[Input Boundary: Start]

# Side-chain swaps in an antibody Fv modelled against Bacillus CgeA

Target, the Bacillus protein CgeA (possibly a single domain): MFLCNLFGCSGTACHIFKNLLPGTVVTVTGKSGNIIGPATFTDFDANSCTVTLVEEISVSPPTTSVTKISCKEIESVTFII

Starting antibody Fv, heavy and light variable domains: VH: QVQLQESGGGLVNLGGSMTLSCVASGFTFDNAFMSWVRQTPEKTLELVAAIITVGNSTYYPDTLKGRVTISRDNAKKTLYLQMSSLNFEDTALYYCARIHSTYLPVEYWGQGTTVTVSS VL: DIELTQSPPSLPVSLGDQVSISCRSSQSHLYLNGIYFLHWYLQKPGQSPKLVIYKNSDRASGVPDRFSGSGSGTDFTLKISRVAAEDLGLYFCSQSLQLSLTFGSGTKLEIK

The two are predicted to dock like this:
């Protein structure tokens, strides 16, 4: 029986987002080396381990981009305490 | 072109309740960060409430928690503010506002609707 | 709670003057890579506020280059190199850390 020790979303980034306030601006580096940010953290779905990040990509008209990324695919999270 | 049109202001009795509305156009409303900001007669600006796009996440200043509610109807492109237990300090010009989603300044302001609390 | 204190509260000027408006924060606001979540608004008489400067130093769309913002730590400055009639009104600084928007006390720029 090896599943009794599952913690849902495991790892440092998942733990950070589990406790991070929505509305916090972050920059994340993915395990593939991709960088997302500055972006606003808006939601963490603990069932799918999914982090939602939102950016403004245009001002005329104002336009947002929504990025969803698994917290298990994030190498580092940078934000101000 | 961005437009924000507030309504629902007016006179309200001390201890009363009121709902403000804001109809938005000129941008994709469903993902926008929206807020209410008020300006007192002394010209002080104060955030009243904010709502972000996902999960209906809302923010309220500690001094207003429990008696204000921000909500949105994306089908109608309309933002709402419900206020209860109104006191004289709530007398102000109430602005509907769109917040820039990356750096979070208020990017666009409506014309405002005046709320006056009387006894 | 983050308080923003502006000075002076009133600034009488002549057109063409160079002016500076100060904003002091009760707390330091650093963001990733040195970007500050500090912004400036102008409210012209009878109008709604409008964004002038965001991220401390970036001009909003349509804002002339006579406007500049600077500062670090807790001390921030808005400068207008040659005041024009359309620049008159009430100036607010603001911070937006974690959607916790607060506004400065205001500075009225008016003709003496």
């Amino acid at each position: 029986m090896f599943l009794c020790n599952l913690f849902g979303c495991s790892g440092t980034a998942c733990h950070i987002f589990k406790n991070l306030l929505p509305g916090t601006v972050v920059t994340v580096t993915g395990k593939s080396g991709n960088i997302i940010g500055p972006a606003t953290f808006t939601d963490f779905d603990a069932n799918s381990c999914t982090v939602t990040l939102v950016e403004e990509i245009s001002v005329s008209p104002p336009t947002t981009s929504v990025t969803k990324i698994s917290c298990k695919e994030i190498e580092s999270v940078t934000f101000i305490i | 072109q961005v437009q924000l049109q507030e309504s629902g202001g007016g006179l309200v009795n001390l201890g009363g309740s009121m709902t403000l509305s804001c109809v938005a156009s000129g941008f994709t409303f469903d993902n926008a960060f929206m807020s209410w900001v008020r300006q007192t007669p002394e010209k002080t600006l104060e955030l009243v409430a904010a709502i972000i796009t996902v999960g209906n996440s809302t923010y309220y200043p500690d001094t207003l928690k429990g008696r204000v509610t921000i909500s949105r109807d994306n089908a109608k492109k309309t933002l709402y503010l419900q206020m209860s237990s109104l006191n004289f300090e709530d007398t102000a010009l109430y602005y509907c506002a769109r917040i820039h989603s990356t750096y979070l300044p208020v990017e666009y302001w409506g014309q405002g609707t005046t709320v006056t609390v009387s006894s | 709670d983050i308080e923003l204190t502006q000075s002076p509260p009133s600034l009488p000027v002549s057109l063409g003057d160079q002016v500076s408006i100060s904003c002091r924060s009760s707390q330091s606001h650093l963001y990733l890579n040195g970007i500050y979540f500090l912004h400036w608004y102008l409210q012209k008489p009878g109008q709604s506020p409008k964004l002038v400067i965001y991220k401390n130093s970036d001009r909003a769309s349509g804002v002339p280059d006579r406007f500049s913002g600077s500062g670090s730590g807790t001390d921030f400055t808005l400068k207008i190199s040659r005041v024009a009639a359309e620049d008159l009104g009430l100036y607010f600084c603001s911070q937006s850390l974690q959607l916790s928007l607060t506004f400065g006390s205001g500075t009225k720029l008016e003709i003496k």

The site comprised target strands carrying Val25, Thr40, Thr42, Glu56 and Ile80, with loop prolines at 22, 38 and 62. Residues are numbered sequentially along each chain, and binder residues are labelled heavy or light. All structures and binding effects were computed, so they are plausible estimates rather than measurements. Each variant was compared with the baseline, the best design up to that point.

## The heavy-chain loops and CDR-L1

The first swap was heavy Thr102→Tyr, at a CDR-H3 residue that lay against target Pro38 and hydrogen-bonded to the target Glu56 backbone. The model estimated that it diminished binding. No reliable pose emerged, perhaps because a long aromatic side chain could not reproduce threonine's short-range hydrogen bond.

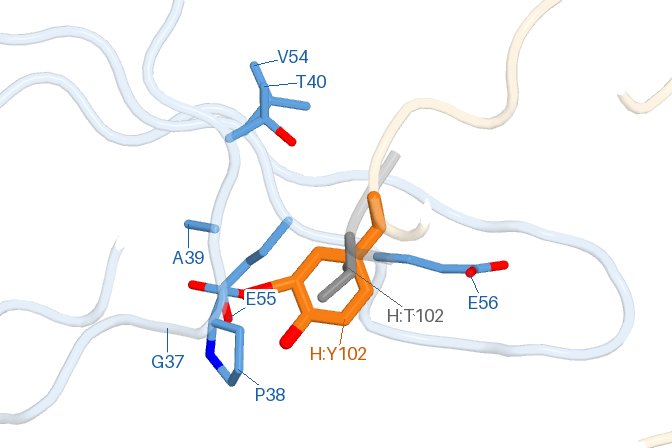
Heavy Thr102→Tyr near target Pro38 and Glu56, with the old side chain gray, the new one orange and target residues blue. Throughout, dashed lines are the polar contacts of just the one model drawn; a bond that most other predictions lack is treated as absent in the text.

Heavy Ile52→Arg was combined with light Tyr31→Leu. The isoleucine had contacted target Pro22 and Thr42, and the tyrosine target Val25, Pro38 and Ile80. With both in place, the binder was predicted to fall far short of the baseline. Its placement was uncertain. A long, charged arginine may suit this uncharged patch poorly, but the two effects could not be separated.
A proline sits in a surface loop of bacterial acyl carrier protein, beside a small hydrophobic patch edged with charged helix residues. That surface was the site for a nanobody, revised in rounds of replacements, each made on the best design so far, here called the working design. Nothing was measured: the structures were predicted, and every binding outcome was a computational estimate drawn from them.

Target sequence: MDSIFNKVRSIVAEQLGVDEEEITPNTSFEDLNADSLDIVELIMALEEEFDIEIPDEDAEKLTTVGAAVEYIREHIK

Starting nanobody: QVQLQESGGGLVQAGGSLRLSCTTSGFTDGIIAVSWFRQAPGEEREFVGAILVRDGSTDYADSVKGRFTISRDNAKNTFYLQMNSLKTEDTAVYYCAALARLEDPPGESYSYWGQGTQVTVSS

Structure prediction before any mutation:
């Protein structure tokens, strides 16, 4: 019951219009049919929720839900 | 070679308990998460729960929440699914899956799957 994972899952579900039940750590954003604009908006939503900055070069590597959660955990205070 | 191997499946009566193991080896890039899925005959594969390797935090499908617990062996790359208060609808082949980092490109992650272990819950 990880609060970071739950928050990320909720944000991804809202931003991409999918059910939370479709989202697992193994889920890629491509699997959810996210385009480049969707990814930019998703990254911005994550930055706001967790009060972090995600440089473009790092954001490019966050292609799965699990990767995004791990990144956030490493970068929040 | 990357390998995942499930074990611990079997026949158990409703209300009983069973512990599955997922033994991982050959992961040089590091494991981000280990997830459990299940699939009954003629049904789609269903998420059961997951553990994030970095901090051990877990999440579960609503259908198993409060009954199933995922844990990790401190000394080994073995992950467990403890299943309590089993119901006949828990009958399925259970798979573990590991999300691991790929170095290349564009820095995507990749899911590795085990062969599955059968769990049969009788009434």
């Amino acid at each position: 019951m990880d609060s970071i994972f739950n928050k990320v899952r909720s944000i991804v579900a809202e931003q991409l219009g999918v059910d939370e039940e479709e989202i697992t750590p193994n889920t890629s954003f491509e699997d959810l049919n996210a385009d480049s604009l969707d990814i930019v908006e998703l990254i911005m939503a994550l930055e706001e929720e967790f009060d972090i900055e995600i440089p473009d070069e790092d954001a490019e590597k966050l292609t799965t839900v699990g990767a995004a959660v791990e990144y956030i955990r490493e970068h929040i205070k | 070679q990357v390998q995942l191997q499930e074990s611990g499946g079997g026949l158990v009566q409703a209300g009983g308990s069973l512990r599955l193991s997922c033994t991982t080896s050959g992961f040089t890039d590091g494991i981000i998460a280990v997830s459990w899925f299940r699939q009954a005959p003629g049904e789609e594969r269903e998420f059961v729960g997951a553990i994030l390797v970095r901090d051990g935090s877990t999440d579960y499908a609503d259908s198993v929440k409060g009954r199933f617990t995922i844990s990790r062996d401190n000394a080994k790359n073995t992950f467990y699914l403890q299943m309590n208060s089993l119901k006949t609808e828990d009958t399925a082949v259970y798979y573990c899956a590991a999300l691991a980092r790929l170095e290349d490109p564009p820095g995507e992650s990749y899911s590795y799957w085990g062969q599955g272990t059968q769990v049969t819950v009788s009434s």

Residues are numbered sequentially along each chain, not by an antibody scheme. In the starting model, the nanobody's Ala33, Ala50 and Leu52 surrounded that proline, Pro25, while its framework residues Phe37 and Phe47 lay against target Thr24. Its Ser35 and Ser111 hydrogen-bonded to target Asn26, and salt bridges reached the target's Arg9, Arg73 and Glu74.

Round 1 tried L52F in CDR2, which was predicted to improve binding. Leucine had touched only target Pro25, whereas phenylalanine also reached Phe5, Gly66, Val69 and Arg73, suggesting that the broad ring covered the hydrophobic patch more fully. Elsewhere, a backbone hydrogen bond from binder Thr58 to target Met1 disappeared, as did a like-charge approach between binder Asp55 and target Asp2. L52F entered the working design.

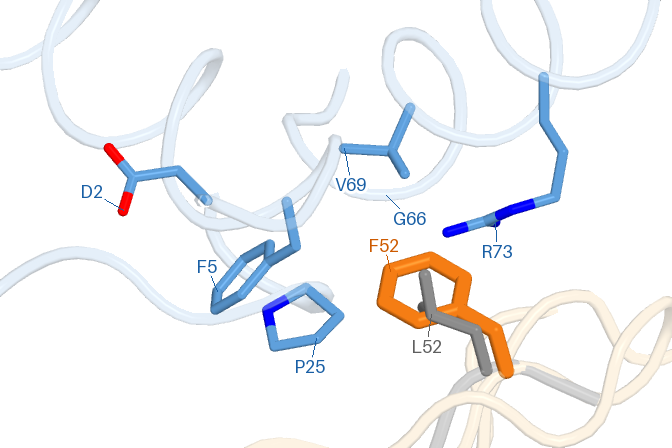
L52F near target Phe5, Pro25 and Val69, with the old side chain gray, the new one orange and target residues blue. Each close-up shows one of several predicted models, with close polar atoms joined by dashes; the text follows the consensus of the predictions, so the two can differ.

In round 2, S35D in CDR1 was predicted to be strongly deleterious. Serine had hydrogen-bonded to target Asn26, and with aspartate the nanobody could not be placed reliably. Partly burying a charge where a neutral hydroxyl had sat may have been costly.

[Input Boundary: End]

## Instructions for the task
Wherever a line in the listing contains the word "Bacillus", copy that line out.

## Exercise result
# Side-chain swaps in an antibody Fv modelled against Bacillus CgeA
Target, the Bacillus protein CgeA (possibly a single domain): MFLCNLFGCSGTACHIFKNLLPGTVVTVTGKSGNIIGPATFTDFDANSCTVTLVEEISVSPPTTSVTKISCKEIESVTFII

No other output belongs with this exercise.